Why Teaching Matters for Applications

Teaching ability is a scored domain in most specialty training applications — NHS Oriel, CaRMS, ACGME programme selection and Australian college applications all weight teaching experience. The key is not just doing it, but documenting it properly.

Types of Teaching That Count

Formal Teaching

  • Medical student bedside teaching (documented with dates and topics)
  • FY1/intern teaching sessions you organised or delivered
  • Departmental teaching — grand rounds, case presentations, mortality meetings
  • Simulation sessions (SimMan, OSCEs, airway workshops)
  • Formal lecture or tutorial delivery at medical school level

Informal Teaching

  • Supervising medical students on clinical attachments
  • Explaining procedures, findings or clinical reasoning to students and junior colleagues
  • Participating as a demonstrator in anatomy or clinical skills labs

Educational Roles

  • Educational supervisor or clinical supervisor (later career)
  • Foundation programme teaching lead
  • Student Selected Component (SSC) coordinator
  • Peer-assisted learning (PAL) tutor
  • Exam question writer (e.g. for medical school MCQ banks)

How to Document Teaching

For each teaching activity, record:

  • Date and location
  • Topic / learning objectives
  • Audience (year group, number of students)
  • Format (bedside, tutorial, simulation, lecture)
  • Feedback received (with evidence — written feedback forms, email confirmation)
  • Supervisor name confirming the activity

Getting a Teaching Certificate or Qualification

Formal teaching qualifications significantly strengthen applications. Options include:

  • UK: Postgraduate Certificate in Medical Education (PgCert Med Ed) — offered by most medical schools; can be completed part-time during training
  • UK: FHEA (Fellowship of the Higher Education Academy) — can be obtained through portfolio evidence
  • Australia/NZ: Graduate Certificate in Clinical Education — ANZAHPE-recognised programmes
  • All countries: ALS/ATLS/APLS instructor courses — documented as teaching contribution and highly valued
  • All countries: Completion of a formal teaching skills course (one-day or longer)

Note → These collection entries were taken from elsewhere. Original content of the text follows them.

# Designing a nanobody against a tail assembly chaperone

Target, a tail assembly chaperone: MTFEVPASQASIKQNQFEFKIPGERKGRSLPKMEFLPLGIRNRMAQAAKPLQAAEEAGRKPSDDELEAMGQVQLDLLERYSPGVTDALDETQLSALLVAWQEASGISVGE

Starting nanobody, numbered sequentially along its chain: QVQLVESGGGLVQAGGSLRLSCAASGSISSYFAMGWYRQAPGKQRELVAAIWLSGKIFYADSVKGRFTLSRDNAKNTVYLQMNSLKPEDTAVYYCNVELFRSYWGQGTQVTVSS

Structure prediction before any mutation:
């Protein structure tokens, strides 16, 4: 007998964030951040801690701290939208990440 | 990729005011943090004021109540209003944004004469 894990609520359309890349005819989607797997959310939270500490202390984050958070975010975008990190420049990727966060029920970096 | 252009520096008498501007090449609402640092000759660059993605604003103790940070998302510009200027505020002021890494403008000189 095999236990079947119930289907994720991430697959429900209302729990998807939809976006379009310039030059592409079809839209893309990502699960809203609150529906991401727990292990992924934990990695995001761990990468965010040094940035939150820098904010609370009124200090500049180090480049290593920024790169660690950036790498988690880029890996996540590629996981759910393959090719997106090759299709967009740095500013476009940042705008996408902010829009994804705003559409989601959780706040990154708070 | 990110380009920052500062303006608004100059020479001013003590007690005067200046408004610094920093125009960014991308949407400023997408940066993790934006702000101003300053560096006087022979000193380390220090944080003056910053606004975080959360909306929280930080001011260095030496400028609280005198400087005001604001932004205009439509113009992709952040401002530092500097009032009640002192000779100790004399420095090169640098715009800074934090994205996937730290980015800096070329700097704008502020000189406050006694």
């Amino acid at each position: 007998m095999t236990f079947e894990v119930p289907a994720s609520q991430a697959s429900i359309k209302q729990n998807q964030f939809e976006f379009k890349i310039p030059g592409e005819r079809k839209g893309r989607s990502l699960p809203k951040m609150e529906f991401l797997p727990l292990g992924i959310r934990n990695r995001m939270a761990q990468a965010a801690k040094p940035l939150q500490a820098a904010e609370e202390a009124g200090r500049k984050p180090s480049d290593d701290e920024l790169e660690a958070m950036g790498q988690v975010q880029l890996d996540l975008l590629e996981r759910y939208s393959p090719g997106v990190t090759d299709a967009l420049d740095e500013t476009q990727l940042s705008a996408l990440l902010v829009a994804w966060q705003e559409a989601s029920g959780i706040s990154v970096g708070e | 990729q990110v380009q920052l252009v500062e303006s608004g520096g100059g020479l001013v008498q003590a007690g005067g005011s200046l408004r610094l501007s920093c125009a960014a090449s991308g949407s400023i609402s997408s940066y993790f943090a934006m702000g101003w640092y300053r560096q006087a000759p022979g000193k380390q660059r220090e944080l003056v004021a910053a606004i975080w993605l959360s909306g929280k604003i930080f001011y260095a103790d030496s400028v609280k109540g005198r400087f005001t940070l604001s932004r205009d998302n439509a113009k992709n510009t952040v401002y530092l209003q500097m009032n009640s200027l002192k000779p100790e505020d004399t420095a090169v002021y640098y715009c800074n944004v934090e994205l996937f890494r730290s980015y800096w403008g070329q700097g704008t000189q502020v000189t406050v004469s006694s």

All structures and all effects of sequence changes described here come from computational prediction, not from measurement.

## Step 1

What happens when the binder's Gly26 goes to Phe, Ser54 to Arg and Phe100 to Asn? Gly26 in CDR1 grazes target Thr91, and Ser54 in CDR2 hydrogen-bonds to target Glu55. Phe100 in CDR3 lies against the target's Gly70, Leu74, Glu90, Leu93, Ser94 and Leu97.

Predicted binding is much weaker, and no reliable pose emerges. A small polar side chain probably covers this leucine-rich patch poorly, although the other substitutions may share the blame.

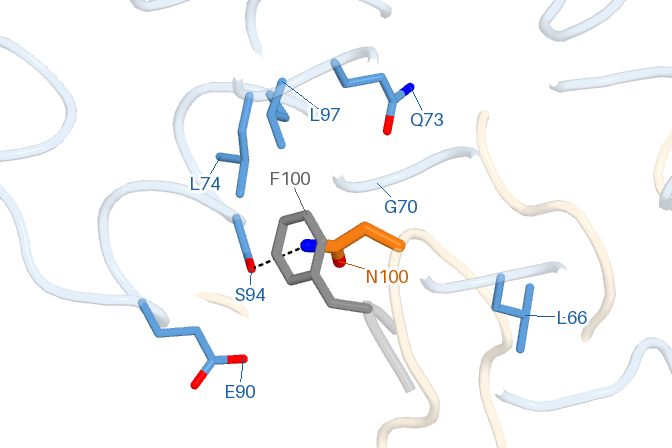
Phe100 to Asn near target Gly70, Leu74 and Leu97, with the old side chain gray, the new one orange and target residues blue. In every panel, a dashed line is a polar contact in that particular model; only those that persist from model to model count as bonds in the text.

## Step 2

Feedback — The Key Differentiator

Anyone can claim they taught. The differentiating factor in strong portfolios is documented feedback on your teaching. Strategies:

  • Use short written feedback forms after teaching sessions — keep blank templates ready
  • Request email confirmation from tutees summarising what they found useful
  • Use anonymous online tools (Mentimeter, Google Forms) to collect post-session feedback
  • Ask your supervising consultant to observe and document a teaching session

Template Teaching Log Entry

Example Entry

Date: 15 March 2025 | Location: Medical Assessment Unit, General Hospital

Topic: Chest X-ray interpretation for Year 4 medical students

Format: Bedside small group teaching (4 students)

Duration: 45 minutes

Learning Objectives: Systematic CXR approach; identification of common acute findings

Feedback: Written feedback collected from 4/4 students. Mean rating 4.6/5. Supervisor: Dr Smith (Consultant Physician), confirmed via email.